**PROBLEM REQUIREMENTS:**
Where does the word "YmaF" appear in the entries below? Copy each line that holds it.

**RECORDS SHOWN:**
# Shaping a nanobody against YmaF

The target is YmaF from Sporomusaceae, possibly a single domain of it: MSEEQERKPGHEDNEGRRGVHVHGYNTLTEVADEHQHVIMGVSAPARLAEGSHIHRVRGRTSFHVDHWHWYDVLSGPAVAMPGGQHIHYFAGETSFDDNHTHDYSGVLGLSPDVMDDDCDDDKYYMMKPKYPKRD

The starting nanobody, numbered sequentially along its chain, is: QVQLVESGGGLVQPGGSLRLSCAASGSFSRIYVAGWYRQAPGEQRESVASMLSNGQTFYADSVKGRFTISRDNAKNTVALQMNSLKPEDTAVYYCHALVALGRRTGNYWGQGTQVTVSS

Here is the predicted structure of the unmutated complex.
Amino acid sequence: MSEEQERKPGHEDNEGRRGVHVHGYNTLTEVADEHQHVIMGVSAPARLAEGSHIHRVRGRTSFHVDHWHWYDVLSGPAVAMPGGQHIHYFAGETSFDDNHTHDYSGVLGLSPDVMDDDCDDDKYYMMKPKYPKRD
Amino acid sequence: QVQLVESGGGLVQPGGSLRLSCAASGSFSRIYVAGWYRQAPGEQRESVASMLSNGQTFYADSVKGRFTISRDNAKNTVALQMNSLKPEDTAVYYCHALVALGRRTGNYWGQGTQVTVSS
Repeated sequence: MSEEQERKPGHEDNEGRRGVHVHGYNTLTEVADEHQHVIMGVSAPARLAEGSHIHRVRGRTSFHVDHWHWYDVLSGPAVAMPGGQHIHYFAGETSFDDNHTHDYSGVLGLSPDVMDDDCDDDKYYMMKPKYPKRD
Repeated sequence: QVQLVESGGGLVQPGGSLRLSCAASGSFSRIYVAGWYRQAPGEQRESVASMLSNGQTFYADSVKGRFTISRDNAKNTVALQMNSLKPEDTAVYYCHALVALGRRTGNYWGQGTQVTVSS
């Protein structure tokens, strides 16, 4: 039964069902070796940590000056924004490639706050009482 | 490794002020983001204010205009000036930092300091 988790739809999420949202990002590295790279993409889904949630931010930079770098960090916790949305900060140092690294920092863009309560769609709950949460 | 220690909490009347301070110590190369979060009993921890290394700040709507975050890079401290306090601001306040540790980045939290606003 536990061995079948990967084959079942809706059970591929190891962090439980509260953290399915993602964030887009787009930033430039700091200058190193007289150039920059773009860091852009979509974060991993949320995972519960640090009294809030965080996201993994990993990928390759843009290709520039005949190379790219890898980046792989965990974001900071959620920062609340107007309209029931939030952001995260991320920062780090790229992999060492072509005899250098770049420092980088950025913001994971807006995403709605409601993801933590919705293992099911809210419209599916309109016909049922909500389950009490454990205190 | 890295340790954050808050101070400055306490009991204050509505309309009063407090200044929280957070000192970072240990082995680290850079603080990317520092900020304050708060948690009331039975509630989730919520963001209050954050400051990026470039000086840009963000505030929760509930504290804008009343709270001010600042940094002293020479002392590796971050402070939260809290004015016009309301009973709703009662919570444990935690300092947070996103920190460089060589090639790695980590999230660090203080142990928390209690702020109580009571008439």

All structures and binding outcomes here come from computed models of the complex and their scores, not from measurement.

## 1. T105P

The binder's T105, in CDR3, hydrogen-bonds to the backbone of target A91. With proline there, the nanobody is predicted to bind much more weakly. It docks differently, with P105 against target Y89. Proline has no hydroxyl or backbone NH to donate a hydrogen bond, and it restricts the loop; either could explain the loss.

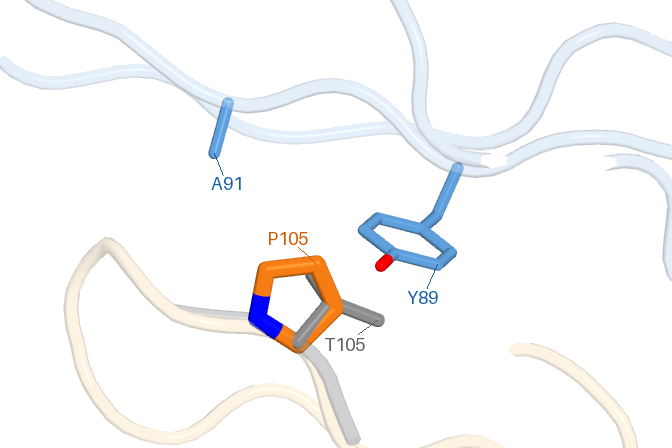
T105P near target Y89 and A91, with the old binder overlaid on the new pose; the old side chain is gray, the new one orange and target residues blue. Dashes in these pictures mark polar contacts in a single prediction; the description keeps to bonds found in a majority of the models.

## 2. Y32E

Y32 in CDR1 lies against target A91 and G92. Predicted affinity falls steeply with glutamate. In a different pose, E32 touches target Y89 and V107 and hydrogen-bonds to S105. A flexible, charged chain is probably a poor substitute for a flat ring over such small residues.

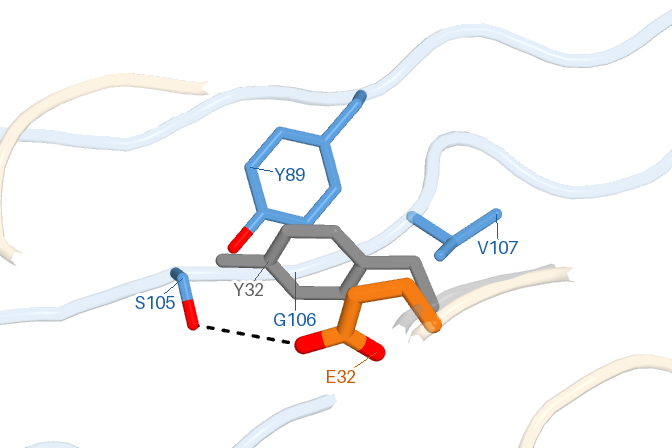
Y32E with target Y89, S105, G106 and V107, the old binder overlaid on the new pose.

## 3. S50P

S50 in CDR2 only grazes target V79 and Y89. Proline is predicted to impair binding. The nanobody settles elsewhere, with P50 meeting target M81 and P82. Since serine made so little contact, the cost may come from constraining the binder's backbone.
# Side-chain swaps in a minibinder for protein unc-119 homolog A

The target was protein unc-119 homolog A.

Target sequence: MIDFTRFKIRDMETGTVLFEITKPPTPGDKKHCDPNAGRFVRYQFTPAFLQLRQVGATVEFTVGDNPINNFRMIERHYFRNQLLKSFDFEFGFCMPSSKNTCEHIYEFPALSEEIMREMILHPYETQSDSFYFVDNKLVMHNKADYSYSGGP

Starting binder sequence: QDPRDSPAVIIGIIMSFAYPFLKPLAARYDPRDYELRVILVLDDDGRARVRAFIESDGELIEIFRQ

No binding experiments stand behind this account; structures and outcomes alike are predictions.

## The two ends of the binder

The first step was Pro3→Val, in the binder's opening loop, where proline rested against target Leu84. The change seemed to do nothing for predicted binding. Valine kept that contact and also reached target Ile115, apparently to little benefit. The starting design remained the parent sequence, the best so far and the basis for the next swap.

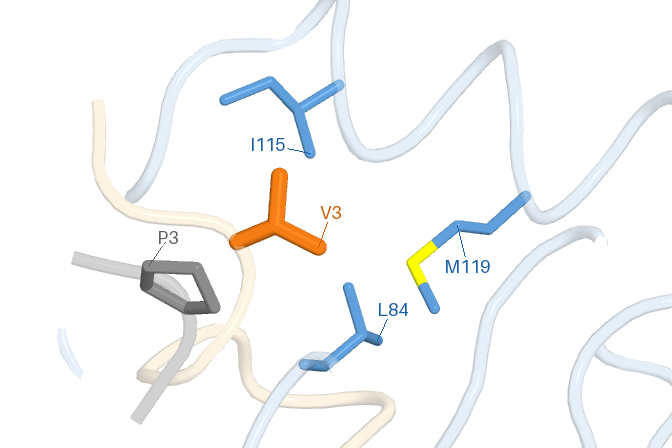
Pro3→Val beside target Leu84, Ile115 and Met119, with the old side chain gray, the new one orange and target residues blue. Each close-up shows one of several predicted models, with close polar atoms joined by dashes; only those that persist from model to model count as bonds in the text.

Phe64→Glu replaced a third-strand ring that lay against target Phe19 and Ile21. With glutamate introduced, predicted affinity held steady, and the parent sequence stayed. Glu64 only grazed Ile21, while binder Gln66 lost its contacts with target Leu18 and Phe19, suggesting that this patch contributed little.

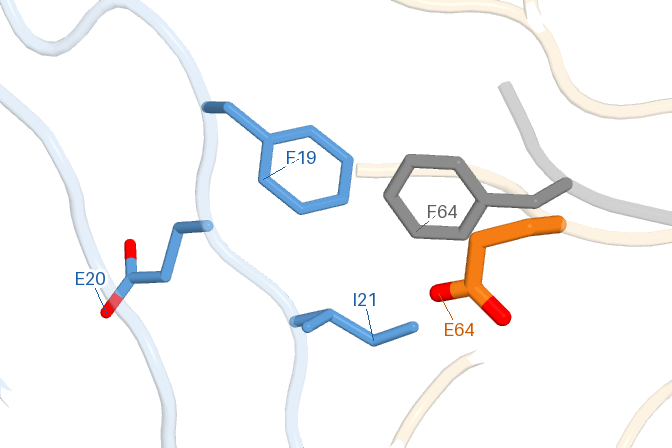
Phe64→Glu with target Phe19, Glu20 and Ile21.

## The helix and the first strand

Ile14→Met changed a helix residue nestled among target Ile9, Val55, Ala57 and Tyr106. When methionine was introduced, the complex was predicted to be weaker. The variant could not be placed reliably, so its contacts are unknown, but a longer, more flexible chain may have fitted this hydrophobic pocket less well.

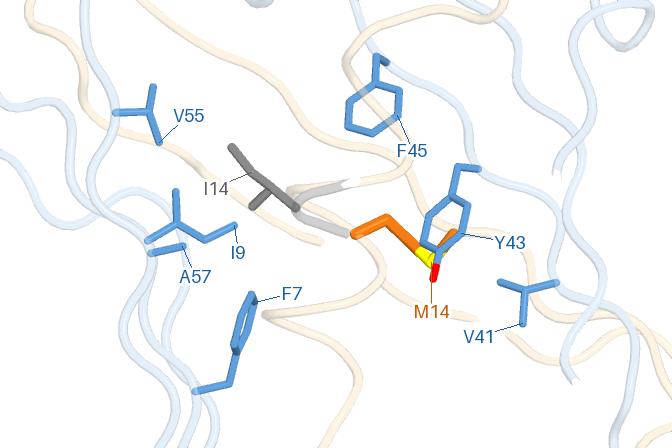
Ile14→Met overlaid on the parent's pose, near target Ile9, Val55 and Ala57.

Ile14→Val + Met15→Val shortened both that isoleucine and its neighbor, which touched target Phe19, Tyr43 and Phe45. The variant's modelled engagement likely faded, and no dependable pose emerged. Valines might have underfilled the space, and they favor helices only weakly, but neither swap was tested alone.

**SOLUTION TO THE PROBLEM:**
# Shaping a nanobody against YmaF
The target is YmaF from Sporomusaceae, possibly a single domain of it: MSEEQERKPGHEDNEGRRGVHVHGYNTLTEVADEHQHVIMGVSAPARLAEGSHIHRVRGRTSFHVDHWHWYDVLSGPAVAMPGGQHIHYFAGETSFDDNHTHDYSGVLGLSPDVMDDDCDDDKYYMMKPKYPKRD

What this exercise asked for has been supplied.